His departure shows the degree to which Bloomberg LP founder and former New York City Mayor Michael Bloomberg has put his mark on the company since his surprise return as CEO late last year. Tyrangiel will be replaced by his deputy, Ellen Pollock, the first female editor since the publication's launch as The Business Week in 1929.
"It's time for the magazine to have success under a new leader, and it's time for me to have a fresh challenge," Tyrangiel says. Pollock told staffers Thursday that she intended to continue the magazine's new legacy of surprising and enterprising coverage.
It's hard to understate the degree to which Tyrangiel's nearly six-year tenure at the rechristened Bloomberg Businessweek stimulated change at the magazine and challenged the way in which the larger news organization had previously operated.

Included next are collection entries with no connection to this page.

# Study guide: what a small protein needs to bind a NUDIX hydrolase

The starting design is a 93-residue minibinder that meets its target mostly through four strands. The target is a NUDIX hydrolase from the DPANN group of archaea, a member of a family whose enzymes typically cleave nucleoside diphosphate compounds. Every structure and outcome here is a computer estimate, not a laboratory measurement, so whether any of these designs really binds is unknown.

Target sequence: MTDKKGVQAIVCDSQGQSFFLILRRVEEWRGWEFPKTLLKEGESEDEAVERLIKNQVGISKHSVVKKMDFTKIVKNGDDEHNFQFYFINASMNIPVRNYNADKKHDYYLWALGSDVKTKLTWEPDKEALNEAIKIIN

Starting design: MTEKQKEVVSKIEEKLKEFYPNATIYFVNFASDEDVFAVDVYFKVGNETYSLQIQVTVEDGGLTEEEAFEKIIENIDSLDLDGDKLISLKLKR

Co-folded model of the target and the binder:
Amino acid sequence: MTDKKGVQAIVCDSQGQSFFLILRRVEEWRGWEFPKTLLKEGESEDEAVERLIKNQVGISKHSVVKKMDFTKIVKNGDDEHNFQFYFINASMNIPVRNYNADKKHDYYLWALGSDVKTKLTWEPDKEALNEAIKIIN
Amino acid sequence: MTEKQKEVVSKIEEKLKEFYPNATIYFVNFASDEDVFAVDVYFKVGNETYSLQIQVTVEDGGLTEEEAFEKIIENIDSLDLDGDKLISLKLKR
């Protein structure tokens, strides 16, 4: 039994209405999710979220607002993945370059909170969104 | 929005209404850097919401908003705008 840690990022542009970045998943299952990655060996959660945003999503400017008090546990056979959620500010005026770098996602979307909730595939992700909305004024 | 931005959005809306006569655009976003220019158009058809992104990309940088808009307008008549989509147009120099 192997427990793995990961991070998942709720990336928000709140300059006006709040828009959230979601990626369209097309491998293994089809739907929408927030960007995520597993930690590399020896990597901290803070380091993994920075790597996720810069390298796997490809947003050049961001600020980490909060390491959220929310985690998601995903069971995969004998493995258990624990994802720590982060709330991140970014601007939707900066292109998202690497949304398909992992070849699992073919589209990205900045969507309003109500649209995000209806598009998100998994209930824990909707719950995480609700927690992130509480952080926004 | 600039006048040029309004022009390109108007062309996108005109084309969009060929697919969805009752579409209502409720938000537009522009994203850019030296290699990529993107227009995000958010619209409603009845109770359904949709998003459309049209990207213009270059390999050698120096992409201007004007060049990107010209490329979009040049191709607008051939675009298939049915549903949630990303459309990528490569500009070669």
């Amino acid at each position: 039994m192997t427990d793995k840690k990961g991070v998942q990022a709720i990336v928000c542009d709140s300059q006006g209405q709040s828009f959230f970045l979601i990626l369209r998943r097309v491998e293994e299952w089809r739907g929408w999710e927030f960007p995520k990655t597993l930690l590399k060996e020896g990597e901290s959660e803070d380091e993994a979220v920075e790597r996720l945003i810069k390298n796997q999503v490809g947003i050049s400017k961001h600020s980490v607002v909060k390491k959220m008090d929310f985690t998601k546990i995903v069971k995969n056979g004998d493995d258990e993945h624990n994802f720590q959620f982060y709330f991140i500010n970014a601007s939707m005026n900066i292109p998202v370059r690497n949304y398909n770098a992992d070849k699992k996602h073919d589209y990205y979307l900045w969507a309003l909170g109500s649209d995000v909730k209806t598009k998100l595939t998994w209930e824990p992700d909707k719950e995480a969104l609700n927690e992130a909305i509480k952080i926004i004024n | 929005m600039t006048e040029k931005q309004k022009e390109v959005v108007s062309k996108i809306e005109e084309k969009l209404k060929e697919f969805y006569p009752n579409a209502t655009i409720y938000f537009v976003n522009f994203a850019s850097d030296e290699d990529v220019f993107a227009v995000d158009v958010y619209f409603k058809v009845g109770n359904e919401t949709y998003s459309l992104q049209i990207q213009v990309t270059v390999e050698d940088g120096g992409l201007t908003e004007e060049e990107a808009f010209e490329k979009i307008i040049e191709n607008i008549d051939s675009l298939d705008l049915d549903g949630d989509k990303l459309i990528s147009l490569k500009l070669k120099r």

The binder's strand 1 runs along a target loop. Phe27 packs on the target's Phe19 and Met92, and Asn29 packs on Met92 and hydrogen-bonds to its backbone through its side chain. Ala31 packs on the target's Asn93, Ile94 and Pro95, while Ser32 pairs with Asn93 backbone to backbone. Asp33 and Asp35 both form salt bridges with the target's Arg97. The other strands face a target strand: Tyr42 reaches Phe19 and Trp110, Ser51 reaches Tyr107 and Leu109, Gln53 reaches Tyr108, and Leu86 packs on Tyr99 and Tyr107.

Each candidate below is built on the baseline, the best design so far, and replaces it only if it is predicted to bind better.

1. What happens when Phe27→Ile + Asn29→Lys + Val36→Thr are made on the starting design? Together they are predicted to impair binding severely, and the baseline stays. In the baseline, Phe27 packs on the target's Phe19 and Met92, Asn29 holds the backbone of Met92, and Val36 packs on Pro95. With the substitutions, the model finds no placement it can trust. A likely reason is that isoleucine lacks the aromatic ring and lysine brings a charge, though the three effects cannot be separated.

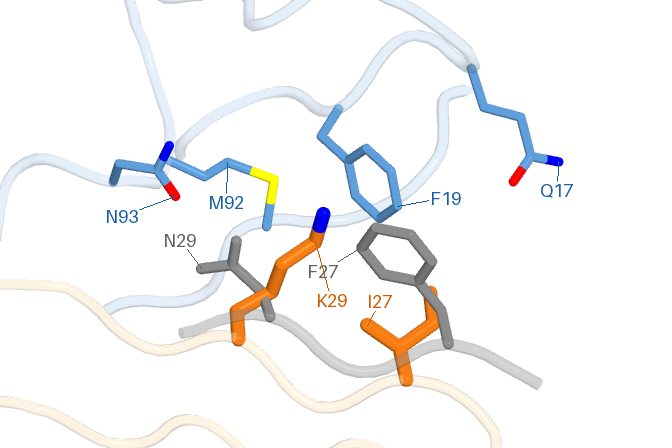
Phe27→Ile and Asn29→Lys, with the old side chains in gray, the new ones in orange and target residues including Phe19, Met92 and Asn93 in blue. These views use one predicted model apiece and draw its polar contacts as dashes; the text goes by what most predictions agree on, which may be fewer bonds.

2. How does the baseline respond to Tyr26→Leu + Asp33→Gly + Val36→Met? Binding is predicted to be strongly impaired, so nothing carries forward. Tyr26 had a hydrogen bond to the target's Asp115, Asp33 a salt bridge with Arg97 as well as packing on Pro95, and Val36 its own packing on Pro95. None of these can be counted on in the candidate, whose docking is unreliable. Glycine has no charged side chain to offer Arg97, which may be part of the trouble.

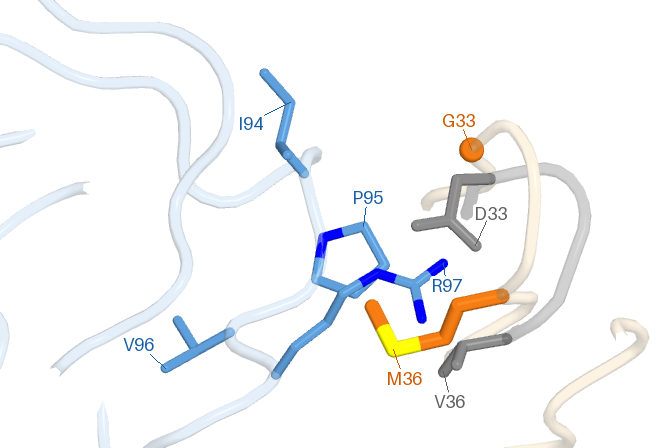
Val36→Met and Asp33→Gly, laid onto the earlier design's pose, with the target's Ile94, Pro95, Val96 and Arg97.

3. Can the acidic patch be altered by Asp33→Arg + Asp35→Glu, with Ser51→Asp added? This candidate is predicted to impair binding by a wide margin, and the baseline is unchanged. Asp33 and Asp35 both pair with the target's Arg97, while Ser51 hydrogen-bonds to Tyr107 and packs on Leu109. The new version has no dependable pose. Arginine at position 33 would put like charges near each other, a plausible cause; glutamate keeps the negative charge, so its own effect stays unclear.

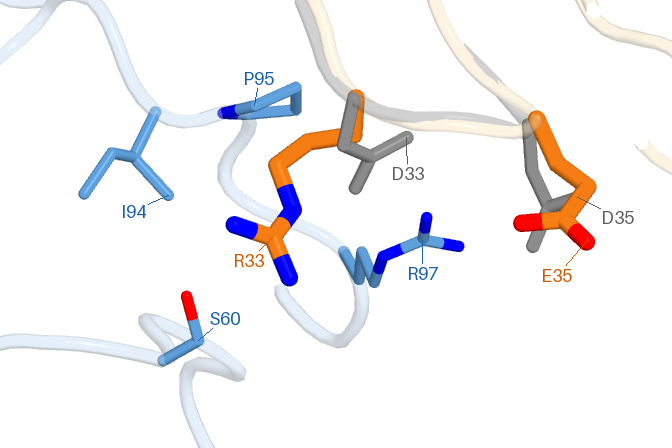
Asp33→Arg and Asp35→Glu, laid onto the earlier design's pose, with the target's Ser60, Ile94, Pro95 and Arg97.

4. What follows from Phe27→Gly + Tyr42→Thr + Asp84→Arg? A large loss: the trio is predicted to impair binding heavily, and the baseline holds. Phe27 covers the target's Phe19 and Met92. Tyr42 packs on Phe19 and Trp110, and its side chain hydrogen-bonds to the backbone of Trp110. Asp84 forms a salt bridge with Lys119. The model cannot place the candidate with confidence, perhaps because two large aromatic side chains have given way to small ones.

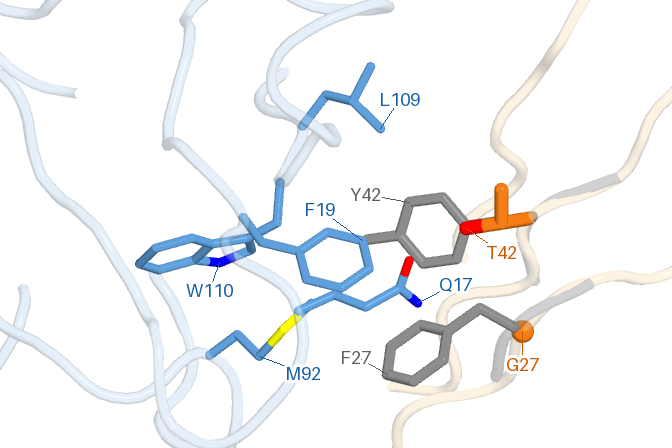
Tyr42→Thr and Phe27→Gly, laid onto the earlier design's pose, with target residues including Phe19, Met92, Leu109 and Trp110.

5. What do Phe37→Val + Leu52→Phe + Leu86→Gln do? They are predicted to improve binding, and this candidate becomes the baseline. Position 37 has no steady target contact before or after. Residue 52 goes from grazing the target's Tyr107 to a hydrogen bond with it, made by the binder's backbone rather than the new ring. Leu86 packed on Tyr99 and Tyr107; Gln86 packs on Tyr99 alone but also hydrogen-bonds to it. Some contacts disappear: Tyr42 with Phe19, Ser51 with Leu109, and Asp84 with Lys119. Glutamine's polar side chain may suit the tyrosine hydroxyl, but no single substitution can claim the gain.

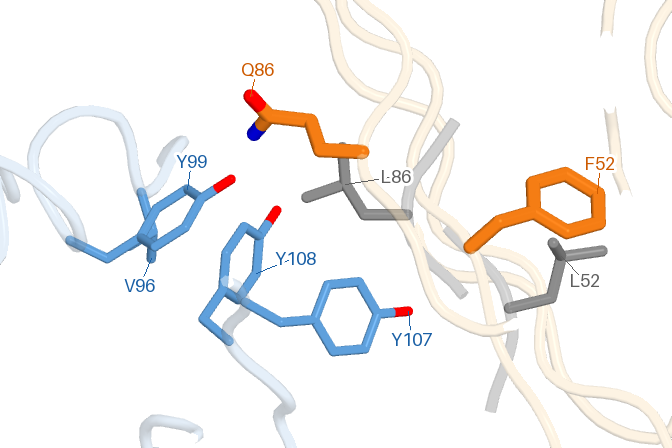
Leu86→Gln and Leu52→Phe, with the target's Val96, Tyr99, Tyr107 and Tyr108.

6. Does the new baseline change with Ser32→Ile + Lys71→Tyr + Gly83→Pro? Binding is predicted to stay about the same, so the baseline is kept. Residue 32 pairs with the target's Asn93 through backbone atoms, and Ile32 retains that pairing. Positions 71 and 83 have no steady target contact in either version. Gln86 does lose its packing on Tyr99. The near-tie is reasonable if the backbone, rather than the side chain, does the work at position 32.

Bloomberg LP, the parent company, famously made billions for its founder, Michael Bloomberg, from the terminals he devised with proprietary financial data for subscribers willing to pay more than $20,000 a year to subscribe. It has more than 300,000 paid subscriptions.
The news service, known for scrupulous coverage of finance, business, economics and politics, was intended to supplement that information and has itself expanded over the years to encompass culture, sports and other subjects as well.
This following account is based in significant part on interviews with three senior figures at Bloomberg News who spoke on the condition of anonymity as the company has strict rules regulating public comment about it.
Tyrangiel's arrival from Time Inc. in 2009 to lead the newly acquired Businessweek represented an effort to think of ways to create as vital a presence for a public that could consume its news coverage outside the terminals.
It had been something of a chore to read; Businessweek is now considered a lively, provocative general interest magazine operating under the guise of a business publication. Bloomberg basked in the approval of both media figures and business leaders for the publication, though it largely has not proved profitable.
Two years ago, as the digital media executive Justin Smith was hired from Atlantic Media to become the CEO of Bloomberg's media properties, Tyrangiel was elevated to the chief content post. That allowed him to think more broadly about the organization's television channel, website and mobile efforts.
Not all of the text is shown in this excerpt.